Report each line of the data that includes the word "sequence".

"""

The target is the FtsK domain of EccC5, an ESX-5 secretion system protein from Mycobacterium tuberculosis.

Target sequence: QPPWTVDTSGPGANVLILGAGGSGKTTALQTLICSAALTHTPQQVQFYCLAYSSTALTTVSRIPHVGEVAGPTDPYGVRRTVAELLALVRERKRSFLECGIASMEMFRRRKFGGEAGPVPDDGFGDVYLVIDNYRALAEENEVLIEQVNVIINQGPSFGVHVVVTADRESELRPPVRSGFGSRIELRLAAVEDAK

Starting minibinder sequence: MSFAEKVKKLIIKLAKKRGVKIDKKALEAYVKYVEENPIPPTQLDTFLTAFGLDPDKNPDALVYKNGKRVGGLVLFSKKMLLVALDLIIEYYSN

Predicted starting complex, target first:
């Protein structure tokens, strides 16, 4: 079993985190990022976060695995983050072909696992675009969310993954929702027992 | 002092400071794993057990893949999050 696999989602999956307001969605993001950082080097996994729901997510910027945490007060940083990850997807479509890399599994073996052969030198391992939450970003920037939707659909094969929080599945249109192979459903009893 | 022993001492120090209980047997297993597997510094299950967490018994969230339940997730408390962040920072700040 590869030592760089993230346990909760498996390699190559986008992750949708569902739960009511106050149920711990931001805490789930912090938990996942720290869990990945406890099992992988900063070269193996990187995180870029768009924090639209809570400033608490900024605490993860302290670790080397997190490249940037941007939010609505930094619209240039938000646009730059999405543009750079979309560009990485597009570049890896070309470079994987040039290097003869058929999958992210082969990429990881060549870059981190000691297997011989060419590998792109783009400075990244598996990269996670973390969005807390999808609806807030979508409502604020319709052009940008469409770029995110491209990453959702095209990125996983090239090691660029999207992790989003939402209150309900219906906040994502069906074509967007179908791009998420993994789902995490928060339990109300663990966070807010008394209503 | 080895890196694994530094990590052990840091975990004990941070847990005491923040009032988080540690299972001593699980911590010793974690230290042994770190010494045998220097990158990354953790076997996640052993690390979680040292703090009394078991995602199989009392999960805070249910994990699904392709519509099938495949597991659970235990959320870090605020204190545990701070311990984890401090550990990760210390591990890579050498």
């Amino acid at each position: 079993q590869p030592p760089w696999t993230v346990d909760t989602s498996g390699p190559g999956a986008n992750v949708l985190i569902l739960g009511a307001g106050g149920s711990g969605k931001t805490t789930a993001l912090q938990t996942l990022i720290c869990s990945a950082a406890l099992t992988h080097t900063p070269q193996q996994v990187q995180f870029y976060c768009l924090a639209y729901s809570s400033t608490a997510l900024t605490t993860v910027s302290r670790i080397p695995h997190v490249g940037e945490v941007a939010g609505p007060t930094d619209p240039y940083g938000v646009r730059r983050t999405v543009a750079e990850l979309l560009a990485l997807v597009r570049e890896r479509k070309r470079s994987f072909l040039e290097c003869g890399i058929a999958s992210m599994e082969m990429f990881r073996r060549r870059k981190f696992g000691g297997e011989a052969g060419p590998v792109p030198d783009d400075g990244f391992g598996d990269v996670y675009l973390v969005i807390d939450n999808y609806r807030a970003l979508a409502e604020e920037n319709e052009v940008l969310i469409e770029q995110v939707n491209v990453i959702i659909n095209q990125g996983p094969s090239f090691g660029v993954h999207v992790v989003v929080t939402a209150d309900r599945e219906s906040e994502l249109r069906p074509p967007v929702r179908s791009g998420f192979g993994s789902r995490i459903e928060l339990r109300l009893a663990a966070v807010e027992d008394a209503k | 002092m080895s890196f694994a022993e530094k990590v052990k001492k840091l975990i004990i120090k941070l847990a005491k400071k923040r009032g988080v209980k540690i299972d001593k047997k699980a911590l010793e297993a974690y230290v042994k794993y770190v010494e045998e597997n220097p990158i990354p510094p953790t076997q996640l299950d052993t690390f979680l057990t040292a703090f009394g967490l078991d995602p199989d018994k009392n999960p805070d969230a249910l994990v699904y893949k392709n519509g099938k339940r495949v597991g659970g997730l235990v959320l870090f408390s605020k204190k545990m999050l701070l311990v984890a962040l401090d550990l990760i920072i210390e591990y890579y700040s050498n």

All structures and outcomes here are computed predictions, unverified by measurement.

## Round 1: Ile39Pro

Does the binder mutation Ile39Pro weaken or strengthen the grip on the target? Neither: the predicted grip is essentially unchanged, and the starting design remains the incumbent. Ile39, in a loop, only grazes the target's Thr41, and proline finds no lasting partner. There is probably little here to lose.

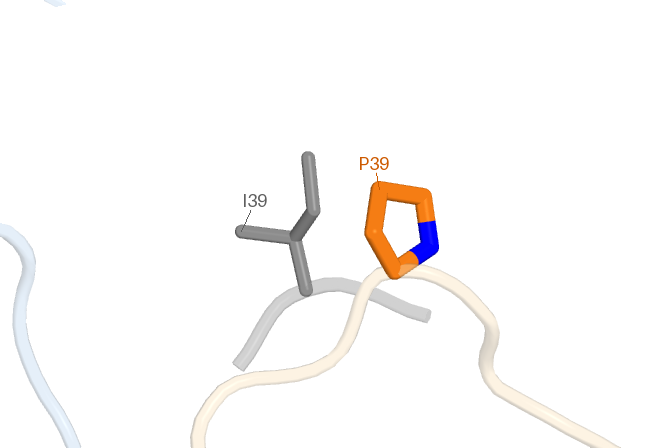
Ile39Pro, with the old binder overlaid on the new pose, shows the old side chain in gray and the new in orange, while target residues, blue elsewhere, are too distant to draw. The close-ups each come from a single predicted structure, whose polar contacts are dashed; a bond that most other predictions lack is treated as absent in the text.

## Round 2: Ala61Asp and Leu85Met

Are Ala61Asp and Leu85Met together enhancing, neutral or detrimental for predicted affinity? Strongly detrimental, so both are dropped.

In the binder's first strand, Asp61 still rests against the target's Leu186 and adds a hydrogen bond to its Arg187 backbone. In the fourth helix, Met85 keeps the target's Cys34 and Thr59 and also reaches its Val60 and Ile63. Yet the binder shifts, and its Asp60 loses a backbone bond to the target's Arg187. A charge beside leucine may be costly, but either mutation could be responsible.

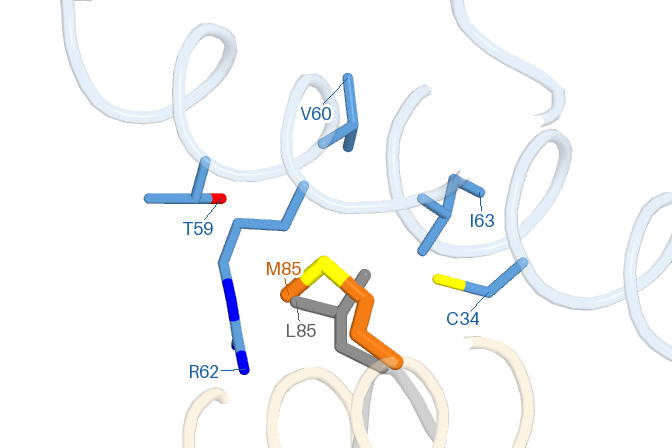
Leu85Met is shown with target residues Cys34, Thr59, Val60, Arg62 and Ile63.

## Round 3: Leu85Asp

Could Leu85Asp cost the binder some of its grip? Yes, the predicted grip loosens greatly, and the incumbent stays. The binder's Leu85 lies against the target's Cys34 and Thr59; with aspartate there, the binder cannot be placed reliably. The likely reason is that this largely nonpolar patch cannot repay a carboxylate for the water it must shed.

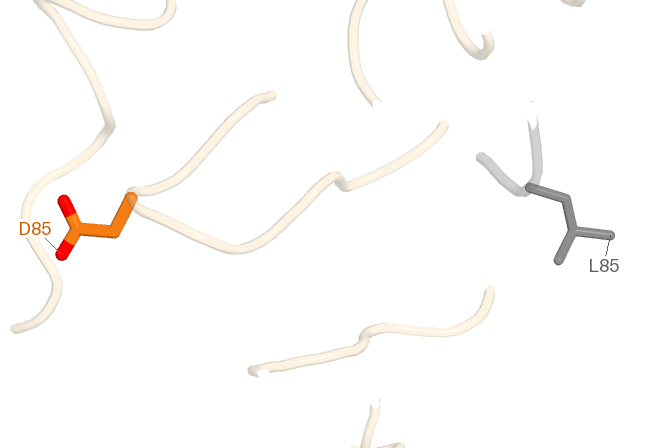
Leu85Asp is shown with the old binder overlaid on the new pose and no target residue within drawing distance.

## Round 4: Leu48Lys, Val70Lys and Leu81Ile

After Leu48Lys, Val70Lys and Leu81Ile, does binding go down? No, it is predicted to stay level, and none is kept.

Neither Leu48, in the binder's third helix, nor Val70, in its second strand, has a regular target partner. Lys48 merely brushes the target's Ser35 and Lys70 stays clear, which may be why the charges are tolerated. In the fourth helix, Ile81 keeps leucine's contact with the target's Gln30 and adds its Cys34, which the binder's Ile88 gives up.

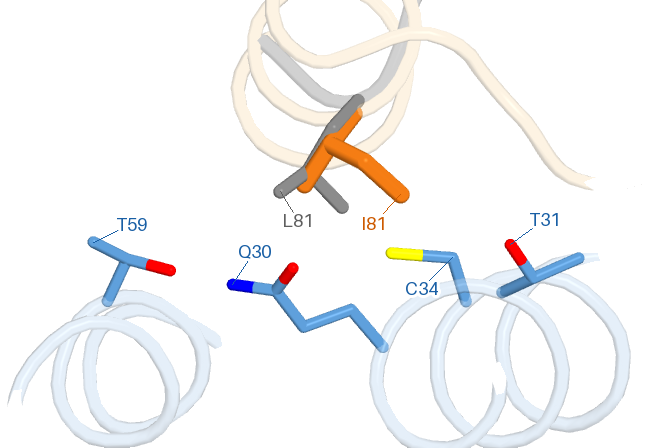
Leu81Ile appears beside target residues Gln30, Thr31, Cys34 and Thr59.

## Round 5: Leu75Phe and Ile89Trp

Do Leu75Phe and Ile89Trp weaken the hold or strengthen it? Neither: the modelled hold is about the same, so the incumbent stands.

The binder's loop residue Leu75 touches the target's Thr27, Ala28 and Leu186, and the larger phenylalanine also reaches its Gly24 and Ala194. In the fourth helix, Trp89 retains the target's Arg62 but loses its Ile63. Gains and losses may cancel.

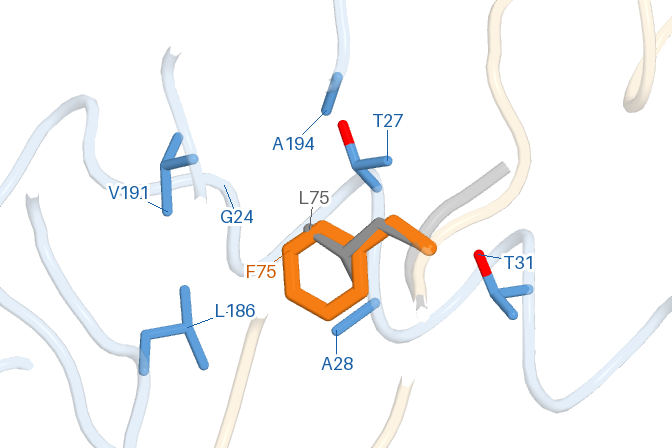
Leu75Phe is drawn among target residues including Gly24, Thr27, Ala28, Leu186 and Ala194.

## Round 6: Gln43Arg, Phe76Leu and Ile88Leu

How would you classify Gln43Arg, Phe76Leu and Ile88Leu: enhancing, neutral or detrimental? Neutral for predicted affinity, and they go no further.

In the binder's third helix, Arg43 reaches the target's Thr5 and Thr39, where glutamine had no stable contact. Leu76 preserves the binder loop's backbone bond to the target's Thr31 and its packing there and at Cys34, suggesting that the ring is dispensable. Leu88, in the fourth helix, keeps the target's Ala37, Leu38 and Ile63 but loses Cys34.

"""

■ **Response to this exercise**:
Target sequence: QPPWTVDTSGPGANVLILGAGGSGKTTALQTLICSAALTHTPQQVQFYCLAYSSTALTTVSRIPHVGEVAGPTDPYGVRRTVAELLALVRERKRSFLECGIASMEMFRRRKFGGEAGPVPDDGFGDVYLVIDNYRALAEENEVLIEQVNVIINQGPSFGVHVVVTADRESELRPPVRSGFGSRIELRLAAVEDAK
Starting minibinder sequence: MSFAEKVKKLIIKLAKKRGVKIDKKALEAYVKYVEENPIPPTQLDTFLTAFGLDPDKNPDALVYKNGKRVGGLVLFSKKMLLVALDLIIEYYSN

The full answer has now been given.